==== Dataset extract
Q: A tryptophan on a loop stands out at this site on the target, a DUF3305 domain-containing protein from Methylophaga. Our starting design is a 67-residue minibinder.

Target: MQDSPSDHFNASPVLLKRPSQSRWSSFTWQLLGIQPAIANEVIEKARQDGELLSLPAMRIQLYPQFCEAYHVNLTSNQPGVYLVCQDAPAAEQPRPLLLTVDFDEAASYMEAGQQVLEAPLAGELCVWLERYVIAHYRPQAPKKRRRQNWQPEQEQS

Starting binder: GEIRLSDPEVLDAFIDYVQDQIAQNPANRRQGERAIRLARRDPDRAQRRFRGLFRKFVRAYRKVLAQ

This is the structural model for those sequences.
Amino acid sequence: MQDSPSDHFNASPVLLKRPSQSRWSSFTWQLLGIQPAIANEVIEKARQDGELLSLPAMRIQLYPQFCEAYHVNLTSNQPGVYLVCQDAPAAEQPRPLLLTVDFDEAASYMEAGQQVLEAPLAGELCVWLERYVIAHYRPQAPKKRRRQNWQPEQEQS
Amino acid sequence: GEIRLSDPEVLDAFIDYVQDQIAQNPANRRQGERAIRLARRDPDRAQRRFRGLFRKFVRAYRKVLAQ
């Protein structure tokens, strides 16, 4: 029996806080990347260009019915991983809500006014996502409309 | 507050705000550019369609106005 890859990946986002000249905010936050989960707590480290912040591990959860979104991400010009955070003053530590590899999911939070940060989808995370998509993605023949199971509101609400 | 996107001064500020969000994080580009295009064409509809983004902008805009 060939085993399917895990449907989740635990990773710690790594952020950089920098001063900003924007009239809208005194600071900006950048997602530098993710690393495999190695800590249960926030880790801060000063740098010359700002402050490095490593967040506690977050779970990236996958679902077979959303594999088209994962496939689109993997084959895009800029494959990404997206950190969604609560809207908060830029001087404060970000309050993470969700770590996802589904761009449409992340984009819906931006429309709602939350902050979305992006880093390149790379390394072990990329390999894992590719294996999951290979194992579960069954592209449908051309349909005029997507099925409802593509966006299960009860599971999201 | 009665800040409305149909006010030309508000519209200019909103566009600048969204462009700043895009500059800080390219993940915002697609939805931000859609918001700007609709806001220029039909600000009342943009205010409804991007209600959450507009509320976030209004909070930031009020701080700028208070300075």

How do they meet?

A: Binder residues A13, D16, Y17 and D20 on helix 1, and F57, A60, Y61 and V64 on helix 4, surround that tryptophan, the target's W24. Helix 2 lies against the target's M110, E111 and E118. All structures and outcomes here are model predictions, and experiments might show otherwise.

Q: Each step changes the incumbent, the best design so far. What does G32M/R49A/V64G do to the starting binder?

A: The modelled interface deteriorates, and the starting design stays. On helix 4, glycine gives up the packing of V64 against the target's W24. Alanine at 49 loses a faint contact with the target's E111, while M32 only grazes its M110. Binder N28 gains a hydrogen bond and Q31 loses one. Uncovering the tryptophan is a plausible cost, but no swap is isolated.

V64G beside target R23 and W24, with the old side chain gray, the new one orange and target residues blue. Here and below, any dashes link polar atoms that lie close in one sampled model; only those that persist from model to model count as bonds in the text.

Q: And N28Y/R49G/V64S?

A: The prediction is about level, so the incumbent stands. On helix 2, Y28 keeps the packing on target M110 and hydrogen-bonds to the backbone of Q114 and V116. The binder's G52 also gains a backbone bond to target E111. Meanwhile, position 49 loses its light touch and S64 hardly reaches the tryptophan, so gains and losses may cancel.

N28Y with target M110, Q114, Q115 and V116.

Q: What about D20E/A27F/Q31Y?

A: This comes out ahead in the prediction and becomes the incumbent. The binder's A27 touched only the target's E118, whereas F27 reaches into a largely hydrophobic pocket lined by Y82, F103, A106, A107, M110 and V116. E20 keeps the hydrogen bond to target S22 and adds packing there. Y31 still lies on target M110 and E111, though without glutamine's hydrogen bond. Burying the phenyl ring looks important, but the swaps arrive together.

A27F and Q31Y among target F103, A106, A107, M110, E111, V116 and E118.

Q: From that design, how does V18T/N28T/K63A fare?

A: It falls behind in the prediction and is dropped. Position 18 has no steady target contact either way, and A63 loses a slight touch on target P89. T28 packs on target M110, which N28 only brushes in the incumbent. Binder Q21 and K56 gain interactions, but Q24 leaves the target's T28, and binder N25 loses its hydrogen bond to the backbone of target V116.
========
◆ **Task goal**
From the entries above, copy every line where the word "lies" shows up.

◆ **Finished exercise**
A: Binder residues A13, D16, Y17 and D20 on helix 1, and F57, A60, Y61 and V64 on helix 4, surround that tryptophan, the target's W24. Helix 2 lies against the target's M110, E111 and E118. All structures and outcomes here are model predictions, and experiments might show otherwise.
A: This comes out ahead in the prediction and becomes the incumbent. The binder's A27 touched only the target's E118, whereas F27 reaches into a largely hydrophobic pocket lined by Y82, F103, A106, A107, M110 and V116. E20 keeps the hydrogen bond to target S22 and adds packing there. Y31 still lies on target M110 and E111, though without glutamine's hydrogen bond. Burying the phenyl ring looks important, but the swaps arrive together.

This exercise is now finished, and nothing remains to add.